◆ INPUT FOR THIS TASK ◆

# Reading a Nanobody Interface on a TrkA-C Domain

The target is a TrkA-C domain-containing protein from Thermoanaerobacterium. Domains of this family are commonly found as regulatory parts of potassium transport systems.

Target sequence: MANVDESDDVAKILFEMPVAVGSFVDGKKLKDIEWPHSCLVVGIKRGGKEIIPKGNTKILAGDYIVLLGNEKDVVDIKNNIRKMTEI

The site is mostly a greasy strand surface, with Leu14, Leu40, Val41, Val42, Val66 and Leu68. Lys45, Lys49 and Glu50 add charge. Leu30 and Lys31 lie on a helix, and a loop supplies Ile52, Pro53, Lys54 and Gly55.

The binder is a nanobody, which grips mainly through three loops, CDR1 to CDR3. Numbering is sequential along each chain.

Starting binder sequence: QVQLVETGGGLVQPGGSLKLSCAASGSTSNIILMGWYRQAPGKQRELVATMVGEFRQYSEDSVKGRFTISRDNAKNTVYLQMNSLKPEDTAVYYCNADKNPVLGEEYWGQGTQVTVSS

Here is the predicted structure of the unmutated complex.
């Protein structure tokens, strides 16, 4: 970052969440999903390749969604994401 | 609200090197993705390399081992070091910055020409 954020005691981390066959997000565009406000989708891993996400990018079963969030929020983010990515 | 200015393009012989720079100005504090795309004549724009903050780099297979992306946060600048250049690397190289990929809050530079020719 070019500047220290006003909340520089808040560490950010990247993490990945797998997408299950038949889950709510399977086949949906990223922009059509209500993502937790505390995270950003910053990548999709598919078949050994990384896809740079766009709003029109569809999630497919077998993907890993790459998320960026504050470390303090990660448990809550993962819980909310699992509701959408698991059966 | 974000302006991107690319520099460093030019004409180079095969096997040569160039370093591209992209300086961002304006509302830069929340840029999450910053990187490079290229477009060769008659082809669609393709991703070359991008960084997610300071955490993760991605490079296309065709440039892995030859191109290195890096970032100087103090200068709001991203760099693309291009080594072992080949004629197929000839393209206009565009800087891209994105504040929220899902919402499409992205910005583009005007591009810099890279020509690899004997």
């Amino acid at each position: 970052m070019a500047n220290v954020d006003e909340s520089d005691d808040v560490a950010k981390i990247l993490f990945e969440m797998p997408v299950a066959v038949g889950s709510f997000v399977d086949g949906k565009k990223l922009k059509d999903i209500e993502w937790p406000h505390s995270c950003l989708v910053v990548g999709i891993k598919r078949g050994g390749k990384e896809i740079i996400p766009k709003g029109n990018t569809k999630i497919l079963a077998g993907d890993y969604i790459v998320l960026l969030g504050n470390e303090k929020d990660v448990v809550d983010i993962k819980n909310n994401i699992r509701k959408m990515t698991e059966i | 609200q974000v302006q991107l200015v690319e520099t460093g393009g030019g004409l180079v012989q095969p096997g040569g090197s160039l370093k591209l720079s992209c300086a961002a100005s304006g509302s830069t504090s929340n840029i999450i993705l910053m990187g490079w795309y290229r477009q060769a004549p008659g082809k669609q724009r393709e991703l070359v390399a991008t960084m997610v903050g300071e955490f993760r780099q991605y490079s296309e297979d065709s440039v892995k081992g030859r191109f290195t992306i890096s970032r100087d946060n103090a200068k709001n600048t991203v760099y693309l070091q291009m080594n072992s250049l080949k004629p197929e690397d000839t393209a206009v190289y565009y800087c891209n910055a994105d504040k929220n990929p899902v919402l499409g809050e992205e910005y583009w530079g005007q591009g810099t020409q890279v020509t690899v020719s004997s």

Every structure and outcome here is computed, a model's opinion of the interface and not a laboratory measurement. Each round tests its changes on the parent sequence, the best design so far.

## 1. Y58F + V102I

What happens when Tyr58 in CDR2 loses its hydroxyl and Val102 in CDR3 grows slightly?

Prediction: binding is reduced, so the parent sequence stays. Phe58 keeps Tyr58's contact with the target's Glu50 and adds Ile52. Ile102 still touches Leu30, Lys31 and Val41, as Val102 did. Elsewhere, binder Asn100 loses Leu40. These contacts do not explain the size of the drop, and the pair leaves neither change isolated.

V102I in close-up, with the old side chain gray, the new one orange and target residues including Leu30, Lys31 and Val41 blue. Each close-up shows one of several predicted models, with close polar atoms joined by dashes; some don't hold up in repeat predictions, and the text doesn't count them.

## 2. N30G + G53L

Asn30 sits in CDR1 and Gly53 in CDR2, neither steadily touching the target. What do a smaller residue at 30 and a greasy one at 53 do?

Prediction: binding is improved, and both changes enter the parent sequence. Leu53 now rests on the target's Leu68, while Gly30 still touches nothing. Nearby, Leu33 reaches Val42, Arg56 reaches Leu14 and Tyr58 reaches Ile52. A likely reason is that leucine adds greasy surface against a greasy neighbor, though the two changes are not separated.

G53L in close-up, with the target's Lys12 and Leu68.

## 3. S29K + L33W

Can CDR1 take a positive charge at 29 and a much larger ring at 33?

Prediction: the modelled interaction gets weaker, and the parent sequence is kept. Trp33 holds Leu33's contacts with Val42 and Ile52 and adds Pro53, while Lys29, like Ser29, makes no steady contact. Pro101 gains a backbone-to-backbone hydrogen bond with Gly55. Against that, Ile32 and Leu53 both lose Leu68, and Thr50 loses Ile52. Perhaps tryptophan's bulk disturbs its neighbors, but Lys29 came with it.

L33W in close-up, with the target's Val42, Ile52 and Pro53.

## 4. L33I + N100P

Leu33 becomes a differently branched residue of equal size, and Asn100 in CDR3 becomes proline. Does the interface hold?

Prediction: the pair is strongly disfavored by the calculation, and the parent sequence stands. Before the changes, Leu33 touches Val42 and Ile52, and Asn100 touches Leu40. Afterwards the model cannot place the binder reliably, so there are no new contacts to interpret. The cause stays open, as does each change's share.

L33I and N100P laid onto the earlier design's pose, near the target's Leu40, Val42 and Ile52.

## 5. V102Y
---
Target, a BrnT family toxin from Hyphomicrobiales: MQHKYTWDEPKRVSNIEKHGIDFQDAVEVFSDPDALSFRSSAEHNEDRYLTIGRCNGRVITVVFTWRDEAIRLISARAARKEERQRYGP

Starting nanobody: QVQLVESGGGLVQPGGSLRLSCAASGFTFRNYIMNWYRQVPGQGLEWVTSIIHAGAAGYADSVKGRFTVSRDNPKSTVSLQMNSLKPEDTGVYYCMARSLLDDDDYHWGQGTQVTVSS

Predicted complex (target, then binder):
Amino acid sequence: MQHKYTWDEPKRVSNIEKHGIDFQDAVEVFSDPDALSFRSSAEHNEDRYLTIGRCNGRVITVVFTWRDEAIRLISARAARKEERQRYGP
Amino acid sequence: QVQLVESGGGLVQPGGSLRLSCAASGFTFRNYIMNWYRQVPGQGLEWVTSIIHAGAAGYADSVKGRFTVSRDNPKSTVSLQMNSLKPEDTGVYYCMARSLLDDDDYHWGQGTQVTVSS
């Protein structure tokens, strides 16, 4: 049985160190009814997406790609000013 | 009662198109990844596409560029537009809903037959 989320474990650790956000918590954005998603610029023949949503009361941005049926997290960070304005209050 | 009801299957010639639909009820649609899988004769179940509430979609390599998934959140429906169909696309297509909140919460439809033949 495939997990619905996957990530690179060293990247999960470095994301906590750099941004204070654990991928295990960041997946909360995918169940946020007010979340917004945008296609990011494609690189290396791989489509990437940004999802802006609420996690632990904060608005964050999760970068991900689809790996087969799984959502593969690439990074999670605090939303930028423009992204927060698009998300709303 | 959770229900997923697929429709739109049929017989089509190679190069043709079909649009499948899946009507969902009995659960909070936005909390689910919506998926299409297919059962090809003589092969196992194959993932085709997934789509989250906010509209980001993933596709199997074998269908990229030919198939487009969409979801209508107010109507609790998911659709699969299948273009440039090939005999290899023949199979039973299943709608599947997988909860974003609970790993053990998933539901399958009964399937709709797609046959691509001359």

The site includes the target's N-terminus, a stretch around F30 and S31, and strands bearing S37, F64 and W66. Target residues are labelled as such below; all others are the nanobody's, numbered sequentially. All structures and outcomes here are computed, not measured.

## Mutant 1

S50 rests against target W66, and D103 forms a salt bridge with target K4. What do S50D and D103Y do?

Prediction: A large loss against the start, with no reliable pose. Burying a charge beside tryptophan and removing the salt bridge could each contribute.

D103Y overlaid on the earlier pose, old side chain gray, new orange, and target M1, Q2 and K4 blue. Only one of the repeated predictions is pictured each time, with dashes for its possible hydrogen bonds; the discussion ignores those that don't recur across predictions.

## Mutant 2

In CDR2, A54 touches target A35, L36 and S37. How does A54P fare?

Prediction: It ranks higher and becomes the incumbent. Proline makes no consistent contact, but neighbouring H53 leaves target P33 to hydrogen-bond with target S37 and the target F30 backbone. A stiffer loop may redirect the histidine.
...
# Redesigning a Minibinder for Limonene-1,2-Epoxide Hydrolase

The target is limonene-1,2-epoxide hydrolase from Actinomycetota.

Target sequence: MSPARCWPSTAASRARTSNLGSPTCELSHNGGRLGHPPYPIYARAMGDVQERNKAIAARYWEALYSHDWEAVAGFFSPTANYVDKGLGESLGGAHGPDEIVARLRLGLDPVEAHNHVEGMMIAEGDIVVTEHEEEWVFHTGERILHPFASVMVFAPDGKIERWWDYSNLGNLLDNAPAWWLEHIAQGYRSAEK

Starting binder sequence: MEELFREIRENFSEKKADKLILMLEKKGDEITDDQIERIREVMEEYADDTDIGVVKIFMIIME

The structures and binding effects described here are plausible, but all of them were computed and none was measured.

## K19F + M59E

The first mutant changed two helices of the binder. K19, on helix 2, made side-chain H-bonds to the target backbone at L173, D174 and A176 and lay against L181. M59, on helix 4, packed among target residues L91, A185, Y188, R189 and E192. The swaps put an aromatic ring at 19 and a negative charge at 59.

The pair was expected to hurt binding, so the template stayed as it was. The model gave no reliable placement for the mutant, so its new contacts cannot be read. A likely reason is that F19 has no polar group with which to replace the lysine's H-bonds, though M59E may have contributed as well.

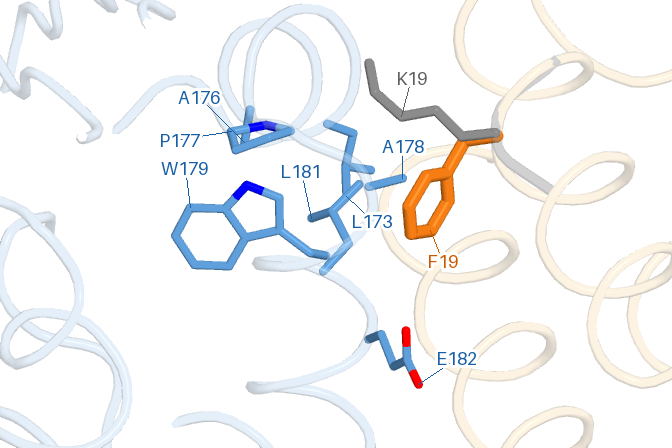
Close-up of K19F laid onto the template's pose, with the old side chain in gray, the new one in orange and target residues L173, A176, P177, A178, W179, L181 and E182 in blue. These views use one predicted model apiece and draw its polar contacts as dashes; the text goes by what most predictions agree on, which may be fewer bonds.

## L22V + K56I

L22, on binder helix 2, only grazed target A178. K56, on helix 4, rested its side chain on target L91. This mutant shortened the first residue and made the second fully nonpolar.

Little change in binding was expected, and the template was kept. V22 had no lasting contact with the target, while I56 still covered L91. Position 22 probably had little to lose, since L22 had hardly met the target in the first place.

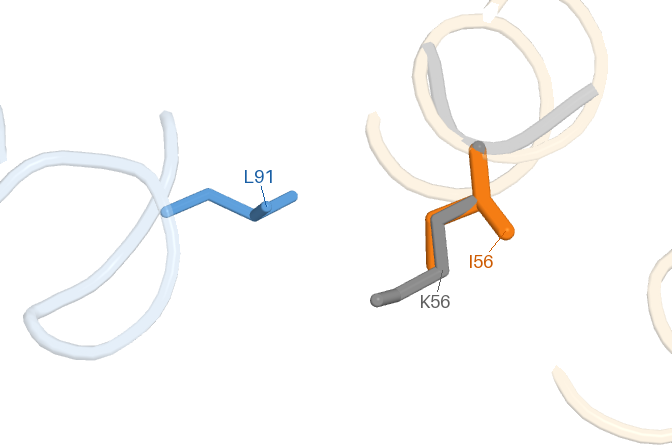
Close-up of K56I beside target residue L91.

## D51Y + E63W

◆ WORK TASK ◆
The required answer is the exact run of lines above starting at the line with "The site includes" and ending at the line with "Prediction: It ranks", with both ends present.

◆ FINISHED EXERCISE ◆
The site includes the target's N-terminus, a stretch around F30 and S31, and strands bearing S37, F64 and W66. Target residues are labelled as such below; all others are the nanobody's, numbered sequentially. All structures and outcomes here are computed, not measured.

## Mutant 1

S50 rests against target W66, and D103 forms a salt bridge with target K4. What do S50D and D103Y do?

Prediction: A large loss against the start, with no reliable pose. Burying a charge beside tryptophan and removing the salt bridge could each contribute.

D103Y overlaid on the earlier pose, old side chain gray, new orange, and target M1, Q2 and K4 blue. Only one of the repeated predictions is pictured each time, with dashes for its possible hydrogen bonds; the discussion ignores those that don't recur across predictions.

## Mutant 2

In CDR2, A54 touches target A35, L36 and S37. How does A54P fare?

Prediction: It ranks higher and becomes the incumbent. Proline makes no consistent contact, but neighbouring H53 leaves target P33 to hydrogen-bond with target S37 and the target F30 backbone. A stiffer loop may redirect the histidine.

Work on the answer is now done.